Встреча его с необходимой трагедией, в которой "государственность" должна была вынырнуть, по — моему — Дорнах; встреча началась издалека; звуки ее издали имели мелодичный призвук (сирена на расстоянии гудит мелодично).
Встречу ту называю я "происхождение трагедии из духа музыки". Место ее — Дорнах.
К Дорнаху поворачивает меня тема моя.
Глава 5. Рудольф Штейнер и Дорнах
"ДОКТОР И ДОРНАХ" — аллитерация на "Д", связывающая два образа: образ доктора Штейнера и Гетеанума; суммируя в целом свои "Воспоминания" о личности доктора, я вижу, что равнодействующая их всех перемещает мне этот образ в Дорнах.
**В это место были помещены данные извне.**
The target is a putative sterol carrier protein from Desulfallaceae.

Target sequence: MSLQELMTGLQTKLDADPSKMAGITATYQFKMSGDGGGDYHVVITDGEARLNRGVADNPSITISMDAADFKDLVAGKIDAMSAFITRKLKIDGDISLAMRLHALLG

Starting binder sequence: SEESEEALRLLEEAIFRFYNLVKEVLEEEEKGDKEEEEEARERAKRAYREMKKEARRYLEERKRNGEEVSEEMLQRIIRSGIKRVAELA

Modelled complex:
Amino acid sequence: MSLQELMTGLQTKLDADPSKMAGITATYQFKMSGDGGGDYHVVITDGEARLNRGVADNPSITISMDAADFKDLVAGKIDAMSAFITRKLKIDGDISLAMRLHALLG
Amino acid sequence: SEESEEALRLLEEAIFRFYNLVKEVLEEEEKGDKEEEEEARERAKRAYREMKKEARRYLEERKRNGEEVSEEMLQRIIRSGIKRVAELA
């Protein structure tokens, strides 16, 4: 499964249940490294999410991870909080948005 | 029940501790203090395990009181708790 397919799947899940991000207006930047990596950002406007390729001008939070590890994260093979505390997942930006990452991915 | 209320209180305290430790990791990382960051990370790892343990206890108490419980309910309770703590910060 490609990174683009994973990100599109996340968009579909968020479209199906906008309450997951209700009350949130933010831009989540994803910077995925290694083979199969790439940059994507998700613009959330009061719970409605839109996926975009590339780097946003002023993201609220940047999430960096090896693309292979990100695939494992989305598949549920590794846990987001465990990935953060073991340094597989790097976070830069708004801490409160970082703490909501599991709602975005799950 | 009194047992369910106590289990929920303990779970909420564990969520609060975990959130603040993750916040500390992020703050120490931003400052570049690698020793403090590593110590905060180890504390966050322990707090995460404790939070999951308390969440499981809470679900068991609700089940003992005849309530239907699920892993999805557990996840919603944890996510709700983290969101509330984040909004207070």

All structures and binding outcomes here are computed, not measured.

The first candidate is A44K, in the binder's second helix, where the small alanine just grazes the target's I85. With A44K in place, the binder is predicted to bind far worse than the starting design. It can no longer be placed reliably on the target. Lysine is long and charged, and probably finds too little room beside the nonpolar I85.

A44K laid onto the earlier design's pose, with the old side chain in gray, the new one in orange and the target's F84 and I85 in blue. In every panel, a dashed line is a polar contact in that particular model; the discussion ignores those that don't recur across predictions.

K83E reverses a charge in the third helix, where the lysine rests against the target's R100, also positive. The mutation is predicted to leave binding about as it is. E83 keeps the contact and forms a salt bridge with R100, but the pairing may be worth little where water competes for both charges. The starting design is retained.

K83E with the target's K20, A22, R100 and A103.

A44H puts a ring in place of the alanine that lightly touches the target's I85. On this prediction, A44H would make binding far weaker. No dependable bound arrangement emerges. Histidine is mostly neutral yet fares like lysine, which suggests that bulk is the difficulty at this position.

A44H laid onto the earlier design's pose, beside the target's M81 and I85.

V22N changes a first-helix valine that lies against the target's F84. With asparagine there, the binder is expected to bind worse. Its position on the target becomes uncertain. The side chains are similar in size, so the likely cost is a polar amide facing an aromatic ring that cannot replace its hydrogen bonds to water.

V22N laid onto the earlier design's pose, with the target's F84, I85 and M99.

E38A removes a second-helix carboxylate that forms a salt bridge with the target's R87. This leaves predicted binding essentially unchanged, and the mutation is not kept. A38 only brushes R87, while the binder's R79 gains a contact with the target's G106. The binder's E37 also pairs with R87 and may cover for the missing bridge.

Не в Дорнахе выступил передо мной сквозь "личность" непередаваемый взгляд "индивидуума", обитавшего в докторе; наоборот: скорее этот "индивидуум" связан мне с Лейпцигом, Швецией и Норвегией[312]
. Но "индивидуум" в докторе — уже вовсе неописуемое явление: он — надобразен; образ на — личность. И потому — то в воспоминаниях, посвященных личности, она занимает, так сказать, первый план.В Дорнахе особенно выпукло приблизилась к нам личность доктора: приблизилась с неожиданною стремительностью, ставши почти имманентной в ряде забот с жизнями других личностей.
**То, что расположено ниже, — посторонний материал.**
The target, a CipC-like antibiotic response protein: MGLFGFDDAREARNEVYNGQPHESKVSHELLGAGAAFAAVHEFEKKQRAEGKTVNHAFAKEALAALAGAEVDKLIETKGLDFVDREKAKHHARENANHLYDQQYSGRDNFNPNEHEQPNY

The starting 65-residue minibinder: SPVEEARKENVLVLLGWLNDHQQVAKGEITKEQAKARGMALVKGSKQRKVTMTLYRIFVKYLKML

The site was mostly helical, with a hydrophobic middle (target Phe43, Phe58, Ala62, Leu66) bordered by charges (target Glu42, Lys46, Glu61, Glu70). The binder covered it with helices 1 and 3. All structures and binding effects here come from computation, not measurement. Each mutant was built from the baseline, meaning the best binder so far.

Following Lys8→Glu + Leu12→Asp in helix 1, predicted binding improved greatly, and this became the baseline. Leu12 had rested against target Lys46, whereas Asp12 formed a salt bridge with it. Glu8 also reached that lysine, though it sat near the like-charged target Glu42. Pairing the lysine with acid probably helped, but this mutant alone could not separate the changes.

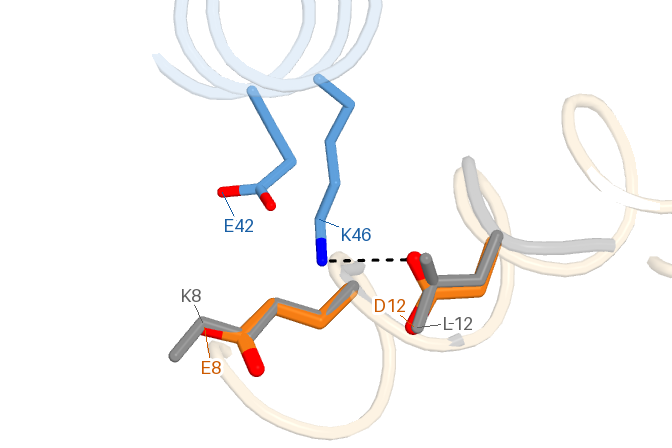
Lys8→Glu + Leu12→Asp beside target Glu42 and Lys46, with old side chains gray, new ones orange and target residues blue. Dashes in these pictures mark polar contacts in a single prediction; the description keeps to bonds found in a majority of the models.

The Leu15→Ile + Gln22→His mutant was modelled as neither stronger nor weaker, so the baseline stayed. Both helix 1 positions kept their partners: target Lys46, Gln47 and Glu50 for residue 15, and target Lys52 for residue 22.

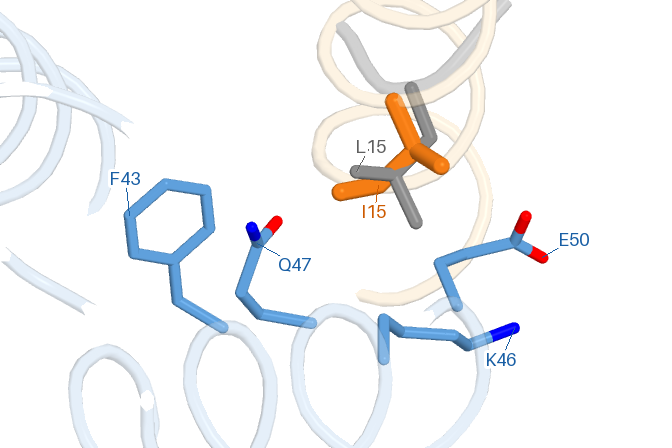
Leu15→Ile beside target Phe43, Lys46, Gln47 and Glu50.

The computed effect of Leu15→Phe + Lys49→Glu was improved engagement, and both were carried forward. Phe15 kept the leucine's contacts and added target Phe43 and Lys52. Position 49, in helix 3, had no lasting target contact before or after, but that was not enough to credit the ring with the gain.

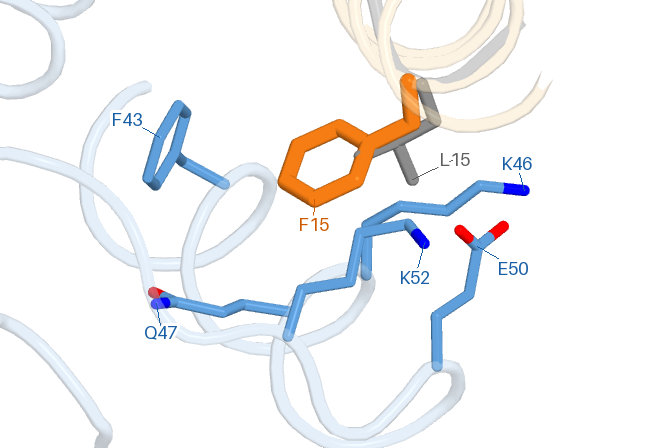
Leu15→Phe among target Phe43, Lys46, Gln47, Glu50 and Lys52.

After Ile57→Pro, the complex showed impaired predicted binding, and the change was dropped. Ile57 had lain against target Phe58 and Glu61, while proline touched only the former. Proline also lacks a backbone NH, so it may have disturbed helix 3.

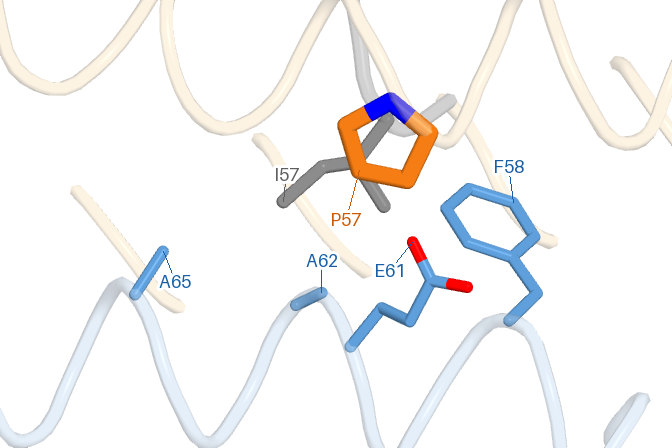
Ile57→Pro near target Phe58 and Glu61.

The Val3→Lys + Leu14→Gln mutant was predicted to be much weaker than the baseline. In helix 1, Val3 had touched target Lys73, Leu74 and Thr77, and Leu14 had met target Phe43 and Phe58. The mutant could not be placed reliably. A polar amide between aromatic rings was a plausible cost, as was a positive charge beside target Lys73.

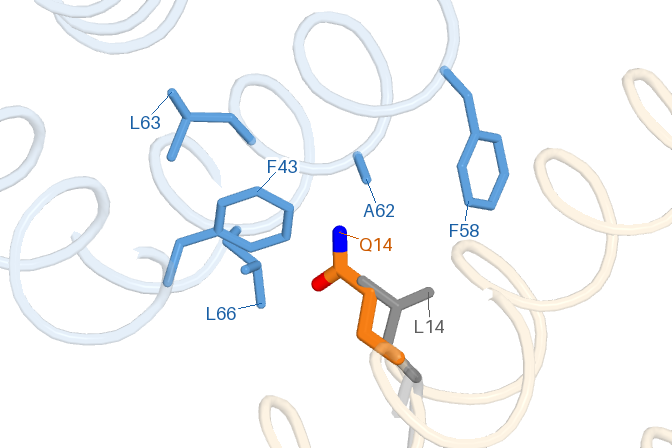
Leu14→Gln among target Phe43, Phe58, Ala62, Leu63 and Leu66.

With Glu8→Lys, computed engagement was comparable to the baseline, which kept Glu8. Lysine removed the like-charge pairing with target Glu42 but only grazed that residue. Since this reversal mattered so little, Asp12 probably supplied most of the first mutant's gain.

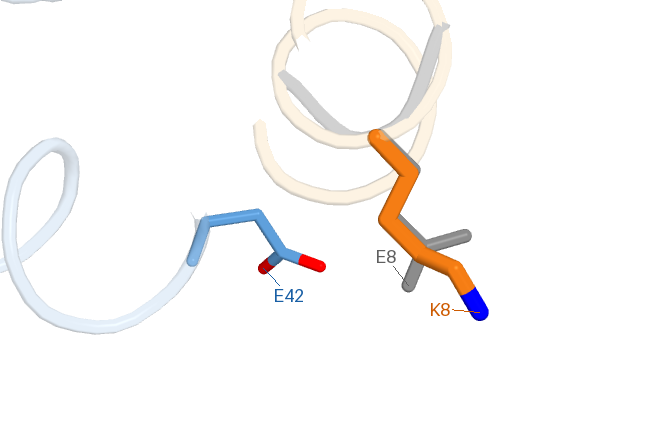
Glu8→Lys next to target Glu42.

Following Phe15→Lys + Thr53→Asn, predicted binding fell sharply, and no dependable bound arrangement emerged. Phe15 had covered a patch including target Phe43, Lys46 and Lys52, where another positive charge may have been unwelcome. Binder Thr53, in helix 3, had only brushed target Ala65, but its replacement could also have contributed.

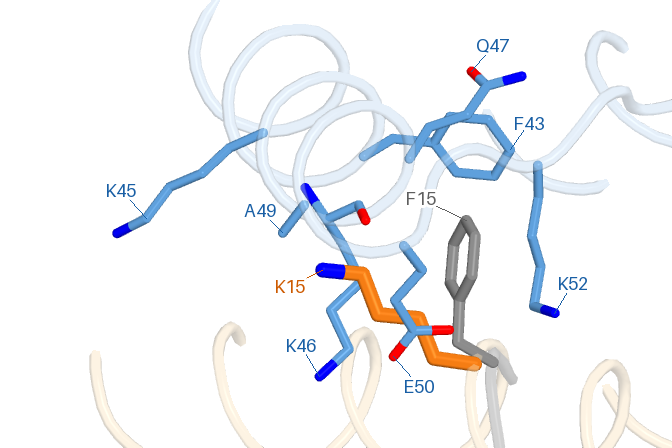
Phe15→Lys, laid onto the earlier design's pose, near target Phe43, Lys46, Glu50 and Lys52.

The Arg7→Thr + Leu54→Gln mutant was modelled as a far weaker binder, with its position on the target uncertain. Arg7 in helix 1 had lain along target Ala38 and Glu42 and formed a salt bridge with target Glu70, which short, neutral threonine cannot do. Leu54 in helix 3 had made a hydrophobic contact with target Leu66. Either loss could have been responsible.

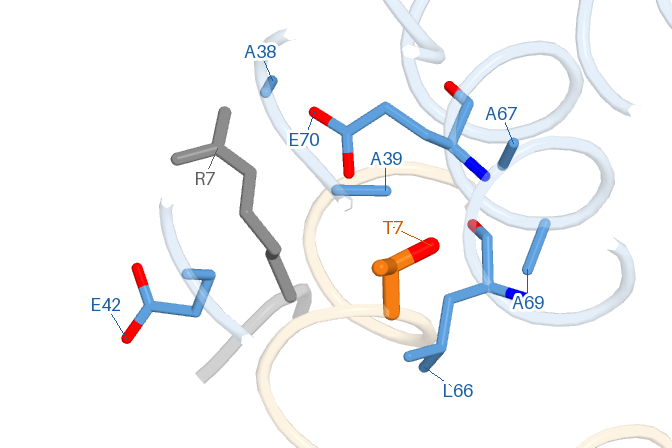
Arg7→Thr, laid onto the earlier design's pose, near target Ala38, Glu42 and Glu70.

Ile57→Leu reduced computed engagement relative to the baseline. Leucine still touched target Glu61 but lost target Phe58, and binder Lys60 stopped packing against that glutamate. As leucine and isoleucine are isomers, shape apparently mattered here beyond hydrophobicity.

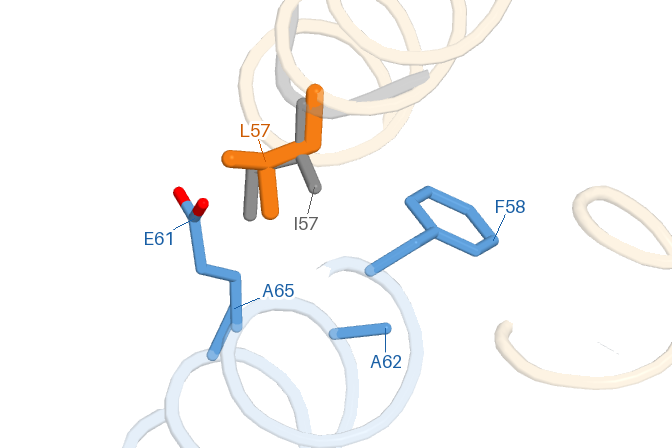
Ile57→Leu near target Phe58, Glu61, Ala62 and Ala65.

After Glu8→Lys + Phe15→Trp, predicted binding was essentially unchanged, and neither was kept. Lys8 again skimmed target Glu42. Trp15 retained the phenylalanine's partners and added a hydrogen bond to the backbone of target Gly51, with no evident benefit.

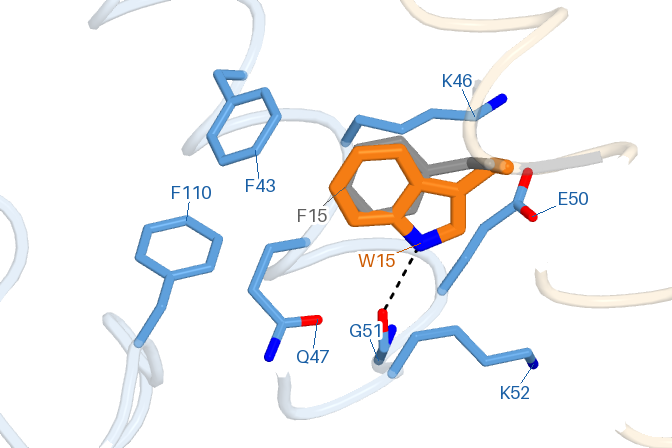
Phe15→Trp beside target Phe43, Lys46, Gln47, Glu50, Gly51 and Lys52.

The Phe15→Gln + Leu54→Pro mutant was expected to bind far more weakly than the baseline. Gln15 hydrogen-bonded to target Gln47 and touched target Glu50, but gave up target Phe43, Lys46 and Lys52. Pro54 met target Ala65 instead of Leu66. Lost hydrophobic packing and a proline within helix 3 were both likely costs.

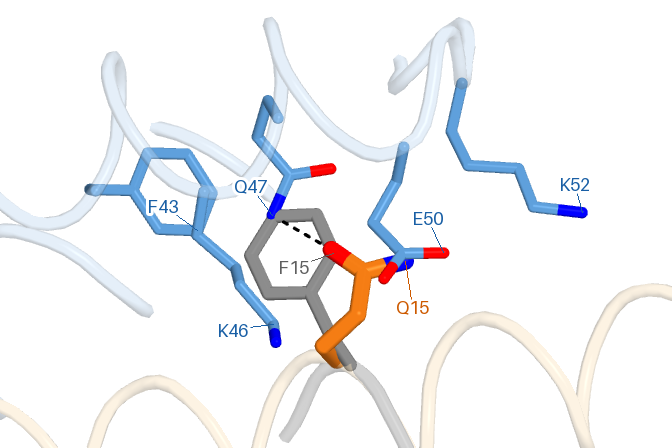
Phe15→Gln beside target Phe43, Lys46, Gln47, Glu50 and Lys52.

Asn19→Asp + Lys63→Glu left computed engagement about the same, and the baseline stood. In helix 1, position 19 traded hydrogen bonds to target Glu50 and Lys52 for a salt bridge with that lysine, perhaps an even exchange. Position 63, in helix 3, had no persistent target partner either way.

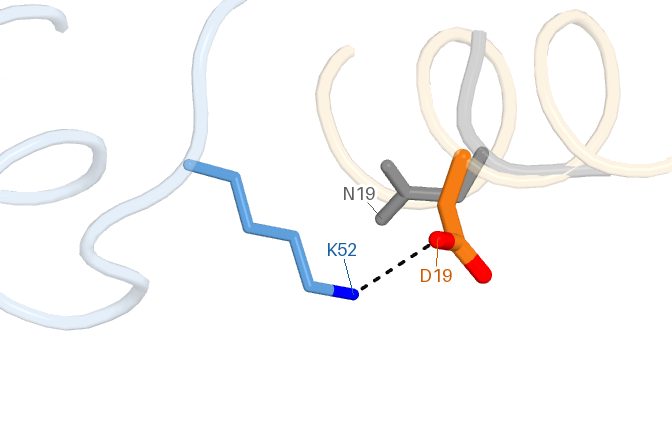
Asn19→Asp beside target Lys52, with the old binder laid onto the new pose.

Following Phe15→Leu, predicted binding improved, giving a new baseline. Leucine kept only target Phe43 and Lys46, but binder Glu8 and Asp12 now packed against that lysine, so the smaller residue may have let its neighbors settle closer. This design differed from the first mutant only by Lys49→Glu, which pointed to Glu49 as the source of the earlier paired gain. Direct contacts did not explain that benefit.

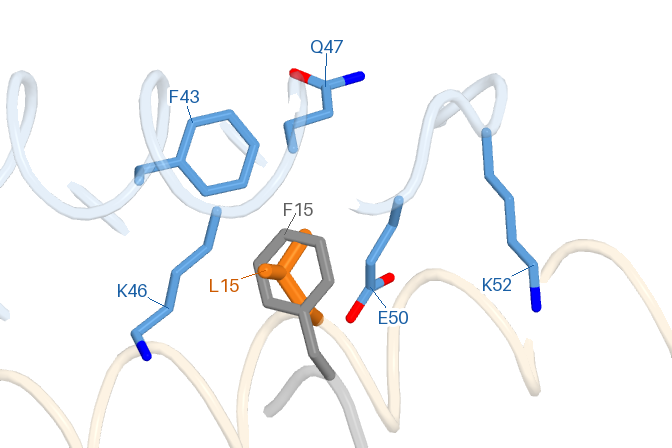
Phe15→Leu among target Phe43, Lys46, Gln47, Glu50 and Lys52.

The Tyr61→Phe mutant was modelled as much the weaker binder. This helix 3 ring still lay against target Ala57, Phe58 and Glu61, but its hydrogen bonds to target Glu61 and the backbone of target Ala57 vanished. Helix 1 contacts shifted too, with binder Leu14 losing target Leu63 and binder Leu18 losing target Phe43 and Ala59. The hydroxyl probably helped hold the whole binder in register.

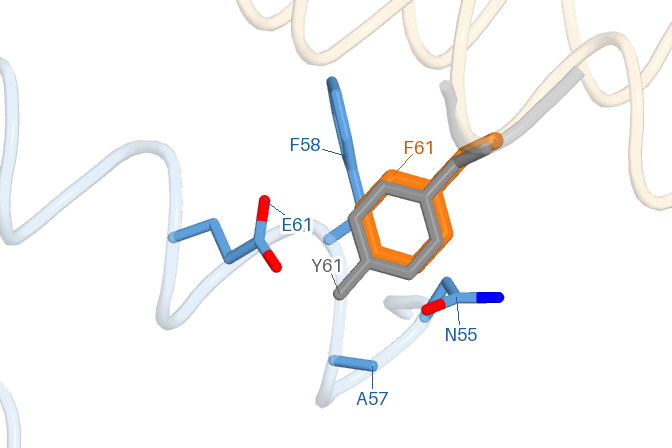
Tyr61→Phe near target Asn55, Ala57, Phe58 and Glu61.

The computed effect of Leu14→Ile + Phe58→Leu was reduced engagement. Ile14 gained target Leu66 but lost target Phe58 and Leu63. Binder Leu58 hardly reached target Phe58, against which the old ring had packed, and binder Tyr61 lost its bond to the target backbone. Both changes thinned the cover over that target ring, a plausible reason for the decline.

Доктор Штейнер на кафедре и я под ним, — нечто несоизмеримое: кто "я" и кто "он"? Доктор на "эсотерическом уроке" опять — таки — не "Херр Доктор", а нечто уже вовсе не зарисовываемое: "нечто", говорящее от ДУХА к ДУХУ, минуя личность; доктор в личной беседе среди четырех стен — личность, сохраняющая нечто от общего впечатления, которое мы выносим от личности.
Доктор в Дорнахе — личность, проявившая невероятную гамму конкретных особенностей, которые никогда не выступили бы перед нами, не будь Дорнаха; с невероятным богатством ярчайших красочных проявлений стоит передо мной именно в Дорнахе личность доктора, и в своих субъективнейших выявлениях гнева, печали, радости, веселья, и в своих объективнейших целеустремлениях, — нигде не выявился передо мною так ЧЕЛОВЕК, ТОЛЬКО ЧЕЛОВЕК; и в маленьких, до слез трогательных проявлениях простой ласки, сердечности, ив — не боюсь этого высказать — маленьких несправедливостях; в Дорнахе чисто человеческие, сказал бы я, субъективные особенности Штейнера выявились в гамме разнообразных жестов, взятых во всех степенях: от положительной до превосходной, от ПЬЯНИССИМО ДО ФОРТИССИМО; в Дорнахе бывали у меня "стычки" с доктором; но в Дорнахе же я чувствовал себя у него в доме, как… у себя в доме: человечески непринужденно.
В Дорнахе многие из нас раскрепостились от ощущения связанности перед ним, весьма понятного, если принять во внимание, что все же вставала грань между ним и нами. В Дорнахе произошло нечто удивительное: в личных отношениях работающих и руководителя работ во многом эта грань пала. Выше я отметил, что грань вырастала из нашего неумения найти точку сотрудничества с ним; в Дорнахе каждый, реально отдавшийся заботам о Гетеануме, становился сотрудником; и в этом сотрудничестве падала грань; все отношения упрощались невероятно; появлялась легкость и даже привычка к общению.